▶ Goal of the exercise:
Only the lines from the one containing "Y32L+R99Q is shown" through the final line of the entries below are wanted, each copied exactly.

(Records drawn from a dataset)
◆ ◆ ◆ ◆

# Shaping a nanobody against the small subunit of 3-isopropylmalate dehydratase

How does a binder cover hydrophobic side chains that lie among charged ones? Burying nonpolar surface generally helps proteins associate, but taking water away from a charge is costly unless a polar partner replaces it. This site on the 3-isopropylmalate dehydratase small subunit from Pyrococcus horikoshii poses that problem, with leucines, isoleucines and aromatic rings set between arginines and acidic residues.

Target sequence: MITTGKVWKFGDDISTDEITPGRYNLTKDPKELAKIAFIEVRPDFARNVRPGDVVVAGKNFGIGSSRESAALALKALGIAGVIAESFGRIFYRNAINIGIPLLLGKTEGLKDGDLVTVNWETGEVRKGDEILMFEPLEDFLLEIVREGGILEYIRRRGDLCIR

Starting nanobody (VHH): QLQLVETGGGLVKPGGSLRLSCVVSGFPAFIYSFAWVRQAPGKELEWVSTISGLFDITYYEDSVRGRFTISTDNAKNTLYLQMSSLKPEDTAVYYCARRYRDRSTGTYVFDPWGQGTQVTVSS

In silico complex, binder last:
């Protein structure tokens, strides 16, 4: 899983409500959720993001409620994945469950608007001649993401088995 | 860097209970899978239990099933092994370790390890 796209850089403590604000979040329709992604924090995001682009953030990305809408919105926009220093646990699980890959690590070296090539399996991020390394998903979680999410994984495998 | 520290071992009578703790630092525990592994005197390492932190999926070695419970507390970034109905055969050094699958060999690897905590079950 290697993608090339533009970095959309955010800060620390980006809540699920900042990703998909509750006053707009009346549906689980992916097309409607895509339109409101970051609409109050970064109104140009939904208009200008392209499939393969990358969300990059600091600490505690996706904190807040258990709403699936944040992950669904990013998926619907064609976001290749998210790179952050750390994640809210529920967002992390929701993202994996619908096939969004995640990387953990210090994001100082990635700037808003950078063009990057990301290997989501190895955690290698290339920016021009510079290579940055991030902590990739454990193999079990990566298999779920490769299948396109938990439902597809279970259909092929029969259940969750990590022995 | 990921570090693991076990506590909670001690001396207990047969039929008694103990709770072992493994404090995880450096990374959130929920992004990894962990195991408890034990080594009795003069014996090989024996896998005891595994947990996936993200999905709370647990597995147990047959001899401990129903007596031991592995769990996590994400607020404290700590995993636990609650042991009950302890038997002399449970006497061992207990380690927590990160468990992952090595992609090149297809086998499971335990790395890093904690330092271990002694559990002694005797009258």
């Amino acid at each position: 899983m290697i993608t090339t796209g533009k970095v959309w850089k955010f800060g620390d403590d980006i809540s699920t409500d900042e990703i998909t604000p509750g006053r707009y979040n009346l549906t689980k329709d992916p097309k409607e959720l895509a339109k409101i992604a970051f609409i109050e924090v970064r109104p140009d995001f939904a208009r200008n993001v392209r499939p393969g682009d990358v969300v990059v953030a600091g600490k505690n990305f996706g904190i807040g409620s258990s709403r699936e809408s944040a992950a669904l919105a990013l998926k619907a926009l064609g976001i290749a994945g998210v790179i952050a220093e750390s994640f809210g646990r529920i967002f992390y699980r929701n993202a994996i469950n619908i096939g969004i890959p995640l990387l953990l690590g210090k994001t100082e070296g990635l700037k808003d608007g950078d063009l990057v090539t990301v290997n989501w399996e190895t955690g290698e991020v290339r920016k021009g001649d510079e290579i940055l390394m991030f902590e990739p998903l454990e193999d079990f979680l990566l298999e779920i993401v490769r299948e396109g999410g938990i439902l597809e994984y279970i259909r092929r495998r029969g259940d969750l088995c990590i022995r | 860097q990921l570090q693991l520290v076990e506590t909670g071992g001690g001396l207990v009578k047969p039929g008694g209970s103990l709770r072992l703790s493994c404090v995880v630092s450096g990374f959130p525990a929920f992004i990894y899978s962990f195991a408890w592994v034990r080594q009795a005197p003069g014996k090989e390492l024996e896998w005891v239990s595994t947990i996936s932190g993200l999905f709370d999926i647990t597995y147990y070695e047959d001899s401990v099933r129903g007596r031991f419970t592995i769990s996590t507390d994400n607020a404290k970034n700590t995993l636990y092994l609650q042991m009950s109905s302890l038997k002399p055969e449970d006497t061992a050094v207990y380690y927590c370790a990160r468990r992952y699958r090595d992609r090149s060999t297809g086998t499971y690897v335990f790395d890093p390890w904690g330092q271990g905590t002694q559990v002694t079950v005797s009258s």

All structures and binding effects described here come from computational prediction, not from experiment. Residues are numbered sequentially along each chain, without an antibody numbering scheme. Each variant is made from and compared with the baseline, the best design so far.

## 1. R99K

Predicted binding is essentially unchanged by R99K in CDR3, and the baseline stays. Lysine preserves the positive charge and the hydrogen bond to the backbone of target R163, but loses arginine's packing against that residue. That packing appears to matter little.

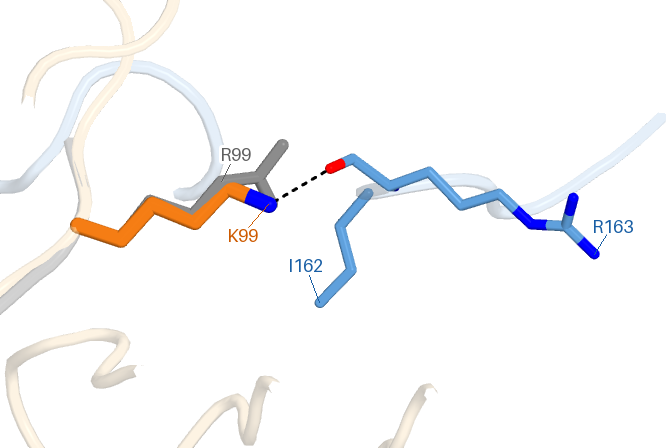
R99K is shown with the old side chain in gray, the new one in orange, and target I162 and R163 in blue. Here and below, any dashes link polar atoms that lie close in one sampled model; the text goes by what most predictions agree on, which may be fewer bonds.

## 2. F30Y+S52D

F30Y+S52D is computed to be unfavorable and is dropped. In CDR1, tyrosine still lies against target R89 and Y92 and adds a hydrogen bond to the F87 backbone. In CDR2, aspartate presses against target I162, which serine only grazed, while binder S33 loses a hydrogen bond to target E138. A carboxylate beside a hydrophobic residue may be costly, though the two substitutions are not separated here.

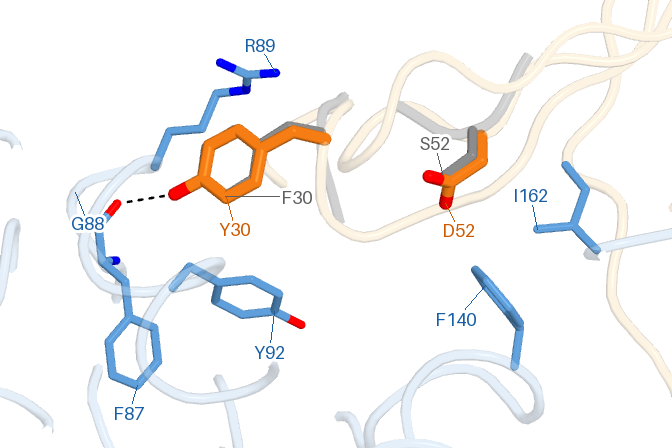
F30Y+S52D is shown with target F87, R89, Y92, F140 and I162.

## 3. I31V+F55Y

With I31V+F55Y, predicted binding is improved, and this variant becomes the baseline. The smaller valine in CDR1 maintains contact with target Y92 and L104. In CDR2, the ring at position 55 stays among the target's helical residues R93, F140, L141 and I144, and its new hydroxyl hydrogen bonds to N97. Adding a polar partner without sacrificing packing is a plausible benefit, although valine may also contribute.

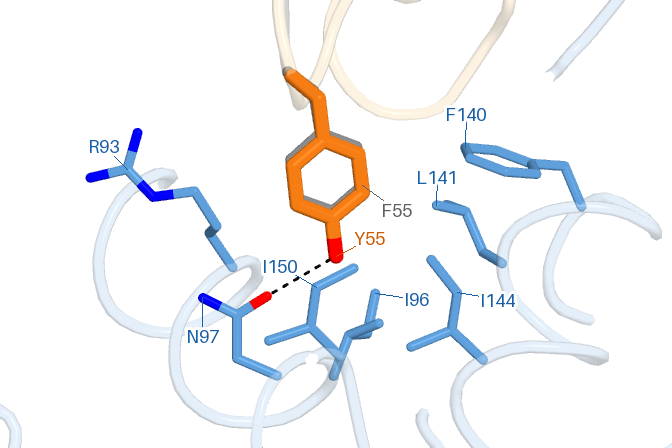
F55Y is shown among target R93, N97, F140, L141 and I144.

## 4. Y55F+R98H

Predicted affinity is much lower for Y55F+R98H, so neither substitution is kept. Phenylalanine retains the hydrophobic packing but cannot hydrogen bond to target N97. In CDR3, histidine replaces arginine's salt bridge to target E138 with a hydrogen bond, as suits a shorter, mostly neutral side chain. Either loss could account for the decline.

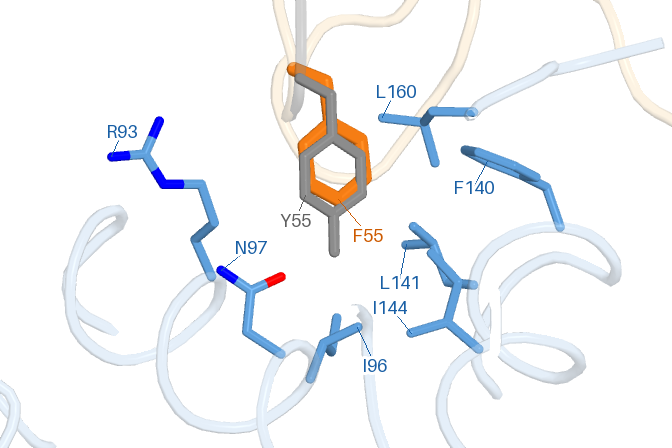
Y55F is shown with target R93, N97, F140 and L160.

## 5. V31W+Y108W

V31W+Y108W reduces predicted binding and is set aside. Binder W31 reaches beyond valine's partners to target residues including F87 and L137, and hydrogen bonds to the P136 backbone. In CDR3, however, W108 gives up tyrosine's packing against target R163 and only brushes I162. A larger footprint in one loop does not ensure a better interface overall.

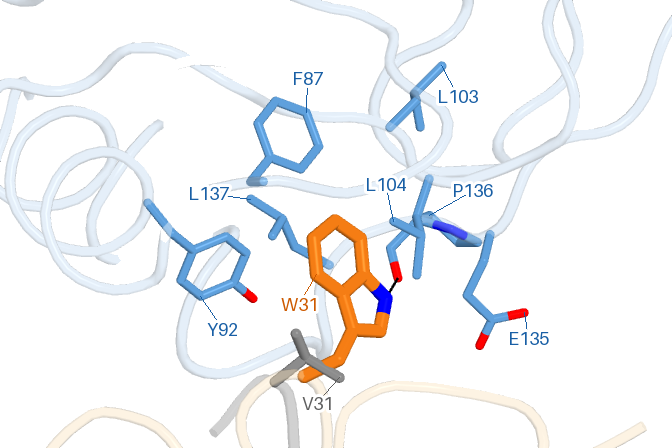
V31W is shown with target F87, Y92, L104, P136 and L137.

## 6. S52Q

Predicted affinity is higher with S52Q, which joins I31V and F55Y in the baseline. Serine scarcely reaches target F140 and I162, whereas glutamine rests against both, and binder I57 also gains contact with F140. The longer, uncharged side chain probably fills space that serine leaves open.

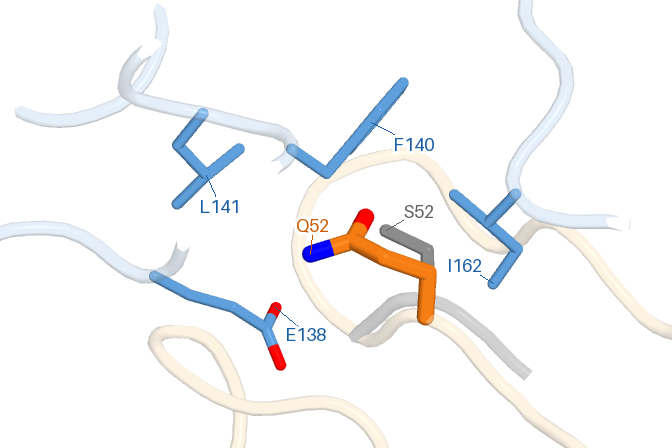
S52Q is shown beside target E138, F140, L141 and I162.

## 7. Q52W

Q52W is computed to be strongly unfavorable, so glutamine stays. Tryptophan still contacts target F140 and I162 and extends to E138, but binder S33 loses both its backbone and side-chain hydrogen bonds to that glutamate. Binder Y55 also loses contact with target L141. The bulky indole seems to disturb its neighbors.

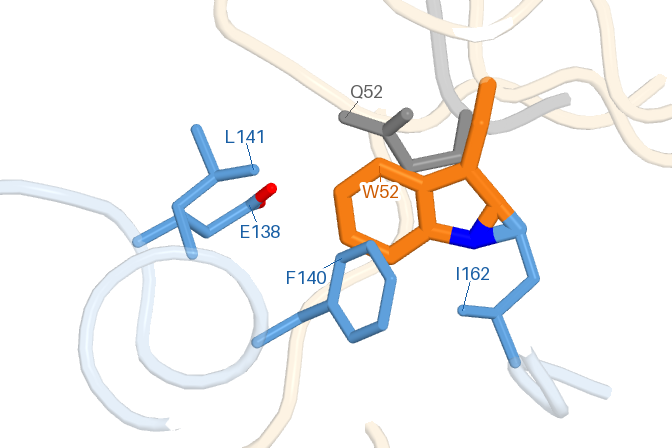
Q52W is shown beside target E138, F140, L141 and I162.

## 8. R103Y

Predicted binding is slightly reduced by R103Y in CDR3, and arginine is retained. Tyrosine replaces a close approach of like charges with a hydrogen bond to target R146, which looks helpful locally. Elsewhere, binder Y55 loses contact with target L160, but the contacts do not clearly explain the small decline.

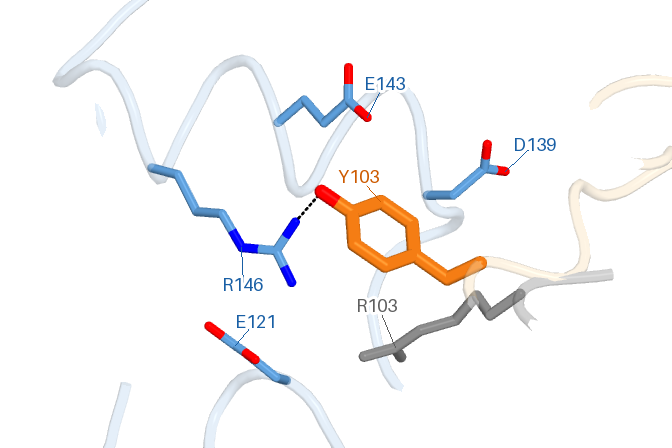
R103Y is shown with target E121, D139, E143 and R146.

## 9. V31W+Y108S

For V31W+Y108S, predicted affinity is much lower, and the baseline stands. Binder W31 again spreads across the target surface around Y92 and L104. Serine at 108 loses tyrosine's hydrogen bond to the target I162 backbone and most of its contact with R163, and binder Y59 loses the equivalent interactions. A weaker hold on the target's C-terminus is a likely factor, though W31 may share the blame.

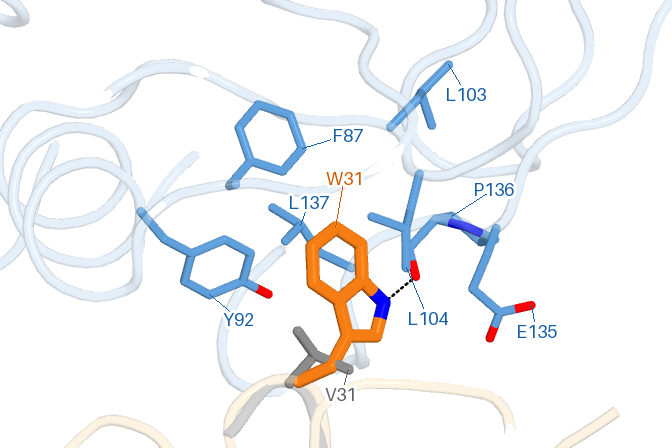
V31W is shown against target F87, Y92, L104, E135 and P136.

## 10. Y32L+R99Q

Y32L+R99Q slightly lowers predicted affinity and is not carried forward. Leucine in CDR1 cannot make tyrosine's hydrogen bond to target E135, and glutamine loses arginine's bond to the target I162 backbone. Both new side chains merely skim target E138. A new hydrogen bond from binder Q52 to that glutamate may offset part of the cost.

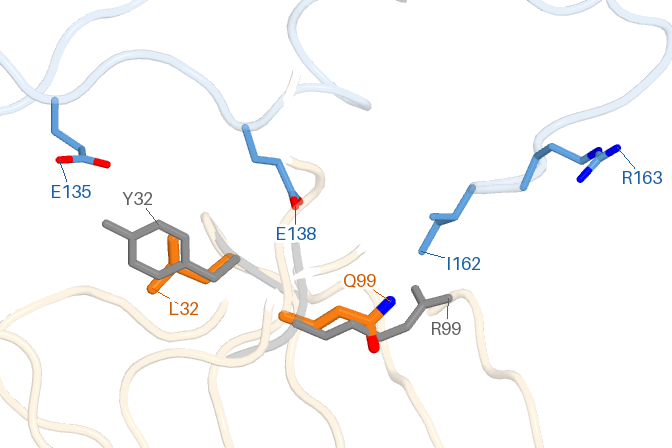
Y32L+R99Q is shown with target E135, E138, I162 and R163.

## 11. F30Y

◆ ◆ ◆ ◆

▶ Task solution:
Y32L+R99Q is shown with target E135, E138, I162 and R163.

## 11. F30Y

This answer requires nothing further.